Methods like NIR-nCLE, which aim to find these microscopic nodules, can offer greater precision in the identification and, later, removal of cancer cells.

“This research shines a light on the possibility of being able to more accurately identify and diagnose lesions that could be cancerous, even those that are very small and may evade our typical diagnostic capabilities,” said Sunil Singhal, chief of the division of thoracic surgery, the William Maul Measey Associate Professor in Surgical Research, and director of the Center for Precision Surgery at the Abramson Cancer Center. “The quest to diagnose lung cancer in earlier stages is a centerpiece of our research, since early detection is so closely connected to chances for successful treatment.”

The researchers hope this approach can be used to help with earlier diagnosis of other cancer types.
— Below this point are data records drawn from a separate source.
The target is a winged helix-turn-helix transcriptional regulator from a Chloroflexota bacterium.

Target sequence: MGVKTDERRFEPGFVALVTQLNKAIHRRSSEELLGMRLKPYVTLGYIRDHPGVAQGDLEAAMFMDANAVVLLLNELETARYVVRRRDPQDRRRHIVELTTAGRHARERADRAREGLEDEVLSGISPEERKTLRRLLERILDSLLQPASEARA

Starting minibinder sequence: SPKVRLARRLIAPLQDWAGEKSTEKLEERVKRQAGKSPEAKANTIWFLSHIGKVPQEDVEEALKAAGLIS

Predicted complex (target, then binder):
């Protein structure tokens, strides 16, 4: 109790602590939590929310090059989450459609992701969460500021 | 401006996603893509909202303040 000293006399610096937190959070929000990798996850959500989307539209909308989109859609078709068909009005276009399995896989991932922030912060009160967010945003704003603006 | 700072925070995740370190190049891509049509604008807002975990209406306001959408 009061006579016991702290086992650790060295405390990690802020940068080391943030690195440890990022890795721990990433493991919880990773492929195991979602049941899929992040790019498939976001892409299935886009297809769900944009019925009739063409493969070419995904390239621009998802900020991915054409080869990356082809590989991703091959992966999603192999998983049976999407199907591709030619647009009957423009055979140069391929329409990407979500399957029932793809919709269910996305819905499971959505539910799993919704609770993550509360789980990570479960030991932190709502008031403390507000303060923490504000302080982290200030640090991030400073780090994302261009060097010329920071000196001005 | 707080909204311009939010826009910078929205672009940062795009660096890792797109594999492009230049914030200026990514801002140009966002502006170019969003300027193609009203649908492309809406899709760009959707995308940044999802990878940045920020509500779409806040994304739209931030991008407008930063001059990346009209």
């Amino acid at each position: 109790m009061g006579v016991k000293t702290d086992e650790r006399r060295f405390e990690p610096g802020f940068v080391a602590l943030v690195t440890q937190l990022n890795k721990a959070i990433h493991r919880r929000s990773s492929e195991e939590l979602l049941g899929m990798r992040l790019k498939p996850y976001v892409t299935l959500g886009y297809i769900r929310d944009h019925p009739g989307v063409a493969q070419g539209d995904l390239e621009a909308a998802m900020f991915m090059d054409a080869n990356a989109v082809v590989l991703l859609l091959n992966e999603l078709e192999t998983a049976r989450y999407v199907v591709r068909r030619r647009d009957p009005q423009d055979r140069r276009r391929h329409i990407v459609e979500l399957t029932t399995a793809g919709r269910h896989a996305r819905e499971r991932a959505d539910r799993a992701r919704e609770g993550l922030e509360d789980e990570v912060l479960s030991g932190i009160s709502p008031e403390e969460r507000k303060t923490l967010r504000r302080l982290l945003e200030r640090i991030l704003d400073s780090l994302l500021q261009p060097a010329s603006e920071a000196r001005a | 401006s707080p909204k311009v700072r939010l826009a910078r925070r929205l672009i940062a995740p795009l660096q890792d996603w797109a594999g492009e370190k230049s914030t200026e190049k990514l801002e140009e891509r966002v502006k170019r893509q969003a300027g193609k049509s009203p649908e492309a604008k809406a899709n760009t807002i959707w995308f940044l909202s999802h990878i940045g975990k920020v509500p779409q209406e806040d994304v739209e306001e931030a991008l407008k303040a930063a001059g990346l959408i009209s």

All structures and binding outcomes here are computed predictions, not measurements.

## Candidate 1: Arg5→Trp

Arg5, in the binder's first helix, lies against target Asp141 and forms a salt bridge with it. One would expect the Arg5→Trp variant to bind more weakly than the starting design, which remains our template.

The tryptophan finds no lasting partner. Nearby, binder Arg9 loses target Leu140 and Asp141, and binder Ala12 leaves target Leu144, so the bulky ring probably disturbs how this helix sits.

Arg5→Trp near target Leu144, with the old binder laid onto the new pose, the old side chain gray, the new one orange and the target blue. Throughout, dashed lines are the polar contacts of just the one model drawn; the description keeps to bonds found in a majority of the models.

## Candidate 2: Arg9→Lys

The U.S. Food and Drug Administration recently approved Cytalux for use in adult patients with ovarian cancer as an add-on during surgery to identify cancerous lesions.

This study was funded by the National Cancer Institute, the American Philosophical Society Daland Fellowship in Clinical Investigation, a Thoracic Surgery Foundation Resident Research Scholarship, and the Pennsylvania Health Research Formula Fund.

The research was published in Nature Communications (www.doi.org/10.1038/s41467-022-30265-z).